Animated by presentations on the Internet *) I thought about possibilities to create three-dimensional presentations without too much effort: During calculation the computer holds a structure in width, depth and height and since the third dimension (height) can not be presented on the computer screen colors are used instead. But if we incline that structure back this height may be projected to the plane; basically one might do without colors, but coloring does not disfigure the picture.

Turning the 2D-picture seemed to be a good idea, but an illumination (with shadows) seemed essential. So I copied my 2D-sources and added the required routines.

Let us switch to natural surroundings: Weather situations follow chaotic rules and the next image shows, how easily one can get lost in chaos:

Moving from A to B you are on a rather regularly rising slope: The terraces you see are due to the fact that here only some 100 color- i.e. level-gradations are used; in reality the terraces do not exist.

So from A to B you may, using an appropriate extrapolation method, foresee the position of the next dots rather successfully.

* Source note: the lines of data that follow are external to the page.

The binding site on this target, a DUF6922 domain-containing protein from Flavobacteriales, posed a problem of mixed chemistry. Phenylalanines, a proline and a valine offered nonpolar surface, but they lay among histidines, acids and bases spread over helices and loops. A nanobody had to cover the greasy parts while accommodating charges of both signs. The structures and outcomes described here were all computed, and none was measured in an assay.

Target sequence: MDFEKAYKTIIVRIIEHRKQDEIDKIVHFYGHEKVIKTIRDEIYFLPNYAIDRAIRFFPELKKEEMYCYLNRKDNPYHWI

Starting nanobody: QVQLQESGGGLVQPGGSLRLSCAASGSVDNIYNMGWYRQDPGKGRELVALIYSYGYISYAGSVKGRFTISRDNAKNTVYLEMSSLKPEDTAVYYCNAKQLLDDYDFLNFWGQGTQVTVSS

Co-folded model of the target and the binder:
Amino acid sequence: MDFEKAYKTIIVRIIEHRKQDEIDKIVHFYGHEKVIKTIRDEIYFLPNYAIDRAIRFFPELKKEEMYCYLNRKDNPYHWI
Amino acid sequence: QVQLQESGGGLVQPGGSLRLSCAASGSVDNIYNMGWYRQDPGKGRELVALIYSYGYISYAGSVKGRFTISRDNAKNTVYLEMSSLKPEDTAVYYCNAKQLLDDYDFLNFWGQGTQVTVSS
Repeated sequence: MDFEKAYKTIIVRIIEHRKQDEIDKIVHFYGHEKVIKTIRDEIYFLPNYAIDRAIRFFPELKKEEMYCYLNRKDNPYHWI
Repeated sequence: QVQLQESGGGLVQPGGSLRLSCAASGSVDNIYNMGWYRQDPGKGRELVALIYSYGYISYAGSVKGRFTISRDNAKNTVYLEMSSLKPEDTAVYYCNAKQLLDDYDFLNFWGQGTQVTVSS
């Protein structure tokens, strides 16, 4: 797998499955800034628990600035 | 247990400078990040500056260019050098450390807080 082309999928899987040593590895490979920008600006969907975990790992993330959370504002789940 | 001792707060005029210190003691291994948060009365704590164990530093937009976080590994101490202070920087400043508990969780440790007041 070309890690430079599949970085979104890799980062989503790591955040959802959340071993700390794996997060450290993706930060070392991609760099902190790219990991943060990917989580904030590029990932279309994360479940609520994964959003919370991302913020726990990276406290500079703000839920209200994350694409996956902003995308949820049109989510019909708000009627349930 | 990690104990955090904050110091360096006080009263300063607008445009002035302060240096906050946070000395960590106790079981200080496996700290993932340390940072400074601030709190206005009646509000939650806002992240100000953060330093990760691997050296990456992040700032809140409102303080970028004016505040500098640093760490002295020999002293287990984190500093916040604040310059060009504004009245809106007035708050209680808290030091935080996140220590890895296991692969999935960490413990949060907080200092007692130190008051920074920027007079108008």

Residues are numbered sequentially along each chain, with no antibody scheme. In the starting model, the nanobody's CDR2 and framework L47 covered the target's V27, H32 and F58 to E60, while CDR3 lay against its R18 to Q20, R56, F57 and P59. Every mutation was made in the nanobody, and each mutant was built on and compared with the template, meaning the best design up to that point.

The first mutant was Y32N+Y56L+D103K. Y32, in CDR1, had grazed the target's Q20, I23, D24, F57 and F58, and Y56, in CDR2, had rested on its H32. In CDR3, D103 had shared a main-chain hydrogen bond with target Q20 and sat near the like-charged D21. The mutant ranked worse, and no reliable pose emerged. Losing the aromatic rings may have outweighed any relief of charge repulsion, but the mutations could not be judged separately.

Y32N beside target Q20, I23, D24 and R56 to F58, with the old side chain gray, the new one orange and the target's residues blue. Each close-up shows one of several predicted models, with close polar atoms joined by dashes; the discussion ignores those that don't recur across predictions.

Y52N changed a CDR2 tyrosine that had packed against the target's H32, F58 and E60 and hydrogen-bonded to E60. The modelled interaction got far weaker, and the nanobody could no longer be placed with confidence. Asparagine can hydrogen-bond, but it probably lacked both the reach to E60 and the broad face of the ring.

But when going from B to C your method will fail; or even worse: nobody can tell you why and where those "trees" rise up.

The picture shows why i.e. weather forecasts occasionally may be false, although a very subtle extrapolation method is used. I do not say, how forecasts are to be improved, I only illustrate, how easily mistakes or misinterpretations may happen.

*) I am sorry, but I can not recall the place where I found those pictures. Hoping the respective author is not too much offended, I present them hear anyway.